No more flake! No more pain!
Getting started
Getting up and running with Cypress is extremely easy, so I won’t be covering it in this post. Install it from NPM and then to run it. Their documentation is excellent — I encourage you to take a look.
The first time you run the cypress open command, it will install Cypress itself and then open the interface. This UI is an Electron app, and like everything else about Cypress, it is 100% written in JavaScript.
You can run Cypress with the UI Electron app or headless using the cypress run command. The headless option is useful for integrating Cypress into your CI pipeline.
Killer Features
- Time travel
Realtime reloads
- Debuggability
Since Cypress runs inside the same browser context as your app, you can easily debug it with familiar tools. Drop a debugger straight in the code or console.log to your heart's content. Should I mention that since Selenium uses the same debug protocol as the browser developer tools, it is impossible to open the dev tools while it is running? It is crazy how we have been fine with this for so long.

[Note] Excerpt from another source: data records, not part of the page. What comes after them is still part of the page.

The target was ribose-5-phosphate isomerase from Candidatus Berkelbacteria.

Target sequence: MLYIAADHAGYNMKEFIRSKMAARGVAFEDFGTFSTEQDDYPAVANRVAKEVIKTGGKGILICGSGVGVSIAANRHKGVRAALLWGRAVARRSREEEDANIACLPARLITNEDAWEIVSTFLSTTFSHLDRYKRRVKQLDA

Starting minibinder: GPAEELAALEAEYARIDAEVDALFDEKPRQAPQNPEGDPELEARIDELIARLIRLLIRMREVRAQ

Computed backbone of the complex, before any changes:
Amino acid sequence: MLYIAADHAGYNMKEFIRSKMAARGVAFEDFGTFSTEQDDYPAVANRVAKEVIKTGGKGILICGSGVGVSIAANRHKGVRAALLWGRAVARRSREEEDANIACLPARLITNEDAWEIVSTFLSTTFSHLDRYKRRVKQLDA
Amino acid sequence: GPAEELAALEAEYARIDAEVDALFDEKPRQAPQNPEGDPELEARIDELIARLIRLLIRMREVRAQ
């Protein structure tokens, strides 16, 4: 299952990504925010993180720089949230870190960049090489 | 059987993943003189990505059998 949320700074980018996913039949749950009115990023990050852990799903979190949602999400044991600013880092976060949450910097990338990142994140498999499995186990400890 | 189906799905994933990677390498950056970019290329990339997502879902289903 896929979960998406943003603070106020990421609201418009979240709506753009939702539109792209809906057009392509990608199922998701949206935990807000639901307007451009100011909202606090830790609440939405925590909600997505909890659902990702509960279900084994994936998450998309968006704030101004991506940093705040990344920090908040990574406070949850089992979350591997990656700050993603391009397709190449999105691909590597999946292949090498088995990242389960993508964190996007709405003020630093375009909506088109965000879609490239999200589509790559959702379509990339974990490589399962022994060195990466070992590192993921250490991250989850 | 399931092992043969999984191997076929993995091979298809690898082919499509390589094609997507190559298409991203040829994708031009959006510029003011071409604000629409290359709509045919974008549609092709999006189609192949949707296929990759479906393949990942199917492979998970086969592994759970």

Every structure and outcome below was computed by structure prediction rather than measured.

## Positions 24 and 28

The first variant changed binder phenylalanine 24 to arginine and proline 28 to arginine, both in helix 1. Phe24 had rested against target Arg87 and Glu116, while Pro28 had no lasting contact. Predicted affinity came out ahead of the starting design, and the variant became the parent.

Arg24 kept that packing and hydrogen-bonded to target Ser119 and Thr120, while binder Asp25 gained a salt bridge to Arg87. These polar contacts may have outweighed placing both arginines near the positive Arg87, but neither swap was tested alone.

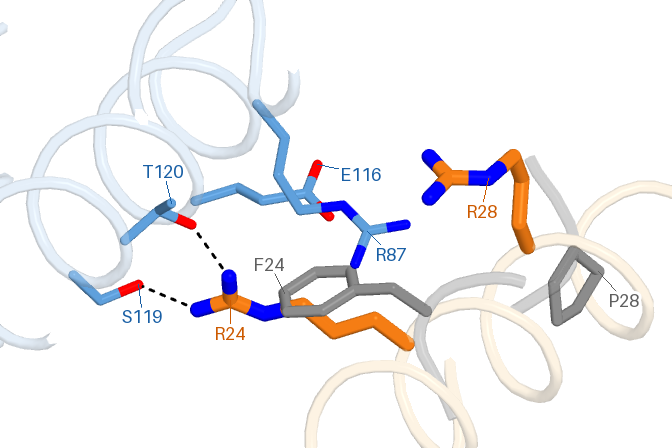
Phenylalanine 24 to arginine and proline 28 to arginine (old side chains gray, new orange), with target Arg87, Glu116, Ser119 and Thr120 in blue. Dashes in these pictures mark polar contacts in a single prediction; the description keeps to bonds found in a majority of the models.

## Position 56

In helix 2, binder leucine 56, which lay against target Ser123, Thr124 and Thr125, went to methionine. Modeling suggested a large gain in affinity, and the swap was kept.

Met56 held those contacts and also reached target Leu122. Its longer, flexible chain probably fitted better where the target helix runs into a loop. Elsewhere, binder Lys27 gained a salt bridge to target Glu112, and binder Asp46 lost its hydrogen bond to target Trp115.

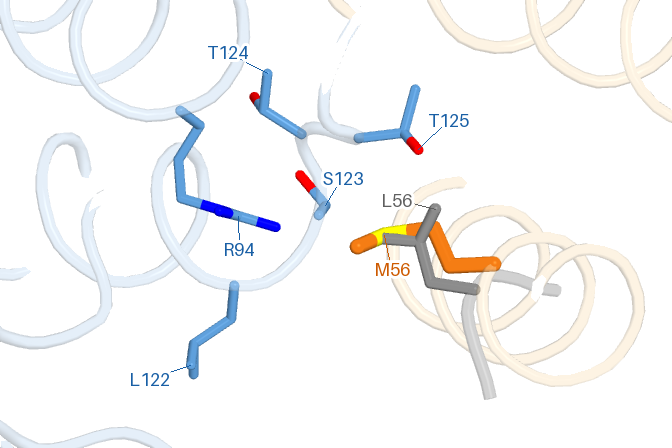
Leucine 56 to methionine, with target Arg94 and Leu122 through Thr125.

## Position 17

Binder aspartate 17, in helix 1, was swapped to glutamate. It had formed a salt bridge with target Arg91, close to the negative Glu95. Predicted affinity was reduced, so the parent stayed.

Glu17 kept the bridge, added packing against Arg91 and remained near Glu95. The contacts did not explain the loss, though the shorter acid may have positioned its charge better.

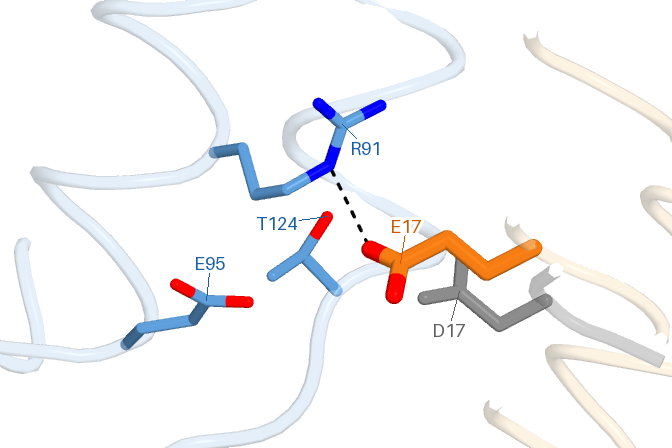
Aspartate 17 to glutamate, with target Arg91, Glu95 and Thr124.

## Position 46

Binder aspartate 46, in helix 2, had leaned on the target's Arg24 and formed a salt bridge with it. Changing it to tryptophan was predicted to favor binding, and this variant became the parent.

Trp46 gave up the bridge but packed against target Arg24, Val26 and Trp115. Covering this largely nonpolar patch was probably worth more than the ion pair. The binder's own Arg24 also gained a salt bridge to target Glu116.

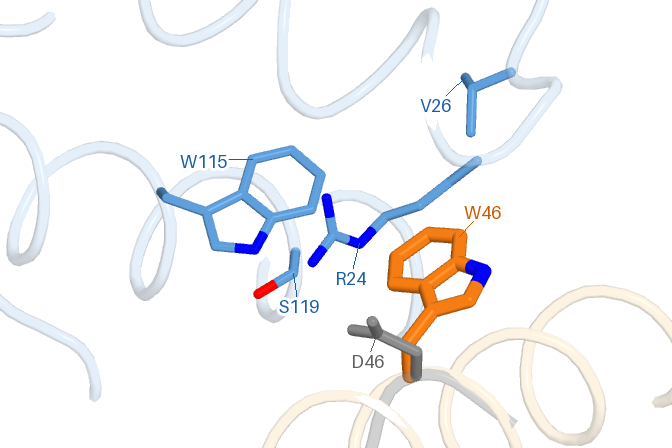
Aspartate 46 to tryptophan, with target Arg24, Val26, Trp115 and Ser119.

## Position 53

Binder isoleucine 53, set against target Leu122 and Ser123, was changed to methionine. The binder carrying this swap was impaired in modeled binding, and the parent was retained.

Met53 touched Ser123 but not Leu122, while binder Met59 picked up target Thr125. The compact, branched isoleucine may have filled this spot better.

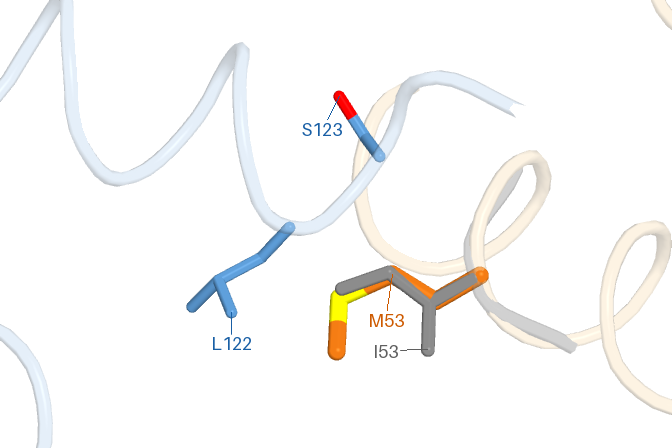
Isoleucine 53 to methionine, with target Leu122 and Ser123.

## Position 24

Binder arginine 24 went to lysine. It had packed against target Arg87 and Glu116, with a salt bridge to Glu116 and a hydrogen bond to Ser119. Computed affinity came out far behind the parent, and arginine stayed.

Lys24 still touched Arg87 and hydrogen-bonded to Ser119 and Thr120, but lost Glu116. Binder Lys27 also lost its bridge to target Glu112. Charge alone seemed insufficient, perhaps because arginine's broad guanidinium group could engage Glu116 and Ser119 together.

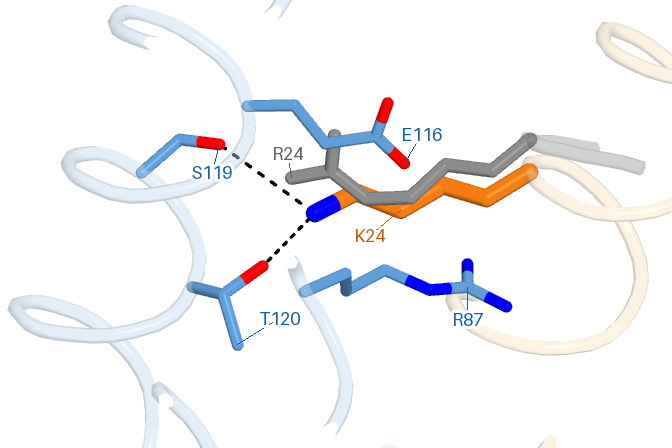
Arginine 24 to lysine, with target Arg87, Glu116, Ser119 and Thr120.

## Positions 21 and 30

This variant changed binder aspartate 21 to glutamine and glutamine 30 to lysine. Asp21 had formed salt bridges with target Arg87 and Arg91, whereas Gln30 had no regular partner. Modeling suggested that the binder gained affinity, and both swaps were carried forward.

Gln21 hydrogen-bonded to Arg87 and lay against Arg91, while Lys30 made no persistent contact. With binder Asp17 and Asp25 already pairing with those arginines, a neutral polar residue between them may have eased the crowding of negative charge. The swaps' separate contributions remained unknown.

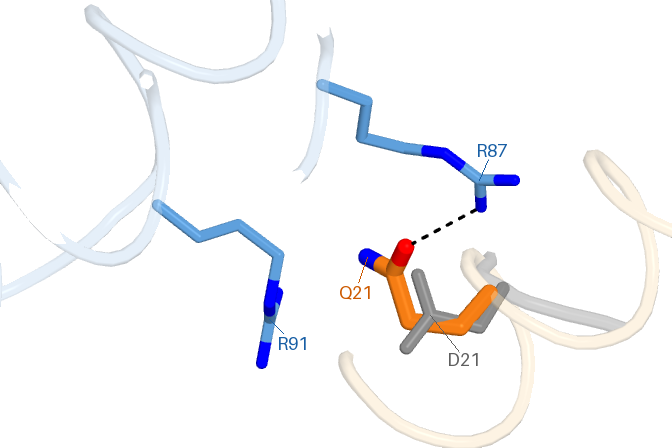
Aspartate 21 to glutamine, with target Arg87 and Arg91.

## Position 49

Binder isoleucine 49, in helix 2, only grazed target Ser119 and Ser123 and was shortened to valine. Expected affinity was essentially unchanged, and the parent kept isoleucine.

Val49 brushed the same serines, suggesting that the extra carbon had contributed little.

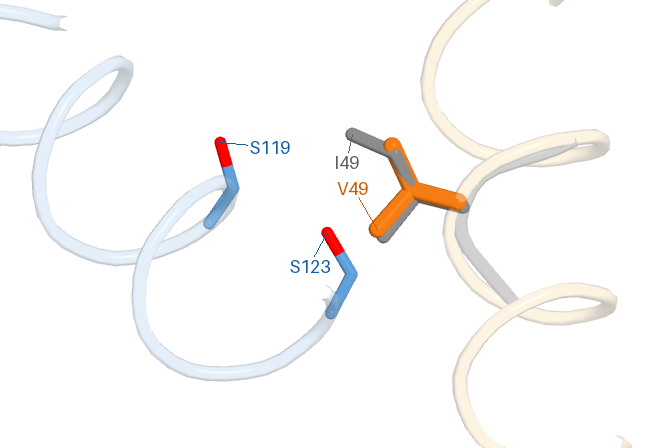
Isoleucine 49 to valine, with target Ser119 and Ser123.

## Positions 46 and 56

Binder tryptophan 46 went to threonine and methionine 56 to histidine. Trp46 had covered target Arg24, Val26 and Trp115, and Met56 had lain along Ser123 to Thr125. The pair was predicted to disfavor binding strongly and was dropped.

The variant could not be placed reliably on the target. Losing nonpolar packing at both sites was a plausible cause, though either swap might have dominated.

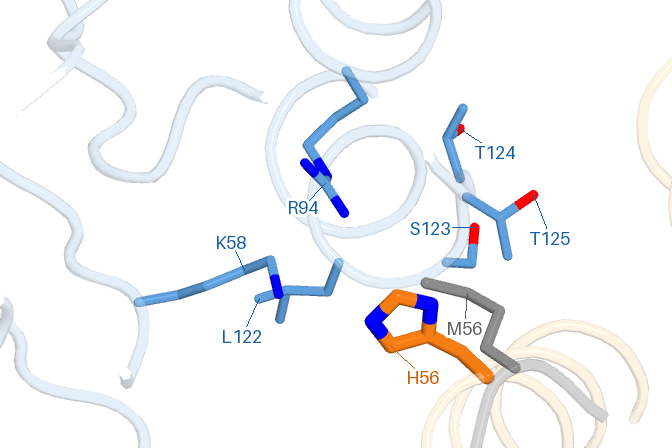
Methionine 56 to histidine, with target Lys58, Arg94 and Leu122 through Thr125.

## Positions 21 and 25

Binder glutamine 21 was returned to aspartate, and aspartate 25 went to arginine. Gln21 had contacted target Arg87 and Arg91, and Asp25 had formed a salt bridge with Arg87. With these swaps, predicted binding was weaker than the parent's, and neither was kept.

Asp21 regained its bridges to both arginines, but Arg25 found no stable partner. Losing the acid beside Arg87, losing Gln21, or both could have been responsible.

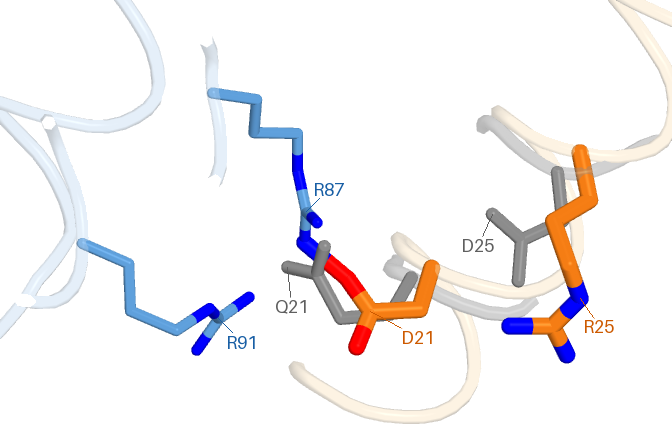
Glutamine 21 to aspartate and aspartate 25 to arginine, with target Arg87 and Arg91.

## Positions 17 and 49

On top of that, Cypress gives you meaningful error messages.
- Automatic waiting
- Spies, stubs, and clocks
- Network traffic control
- Consistent results
- Screenshots and videos
I’ve been relatively harsh towards Selenium up until now. It is only fair to say that Selenium is a decent product that served its time well. In the past, before the era of JavaScript frameworks, web apps were a lot simpler. Every user action almost always resulted in a page refresh, which means there was little to no state that needed to be handled by the client. Today’s apps are incredibly complex, and we need new tools to help us make sense of it all. Cypress is such a tool.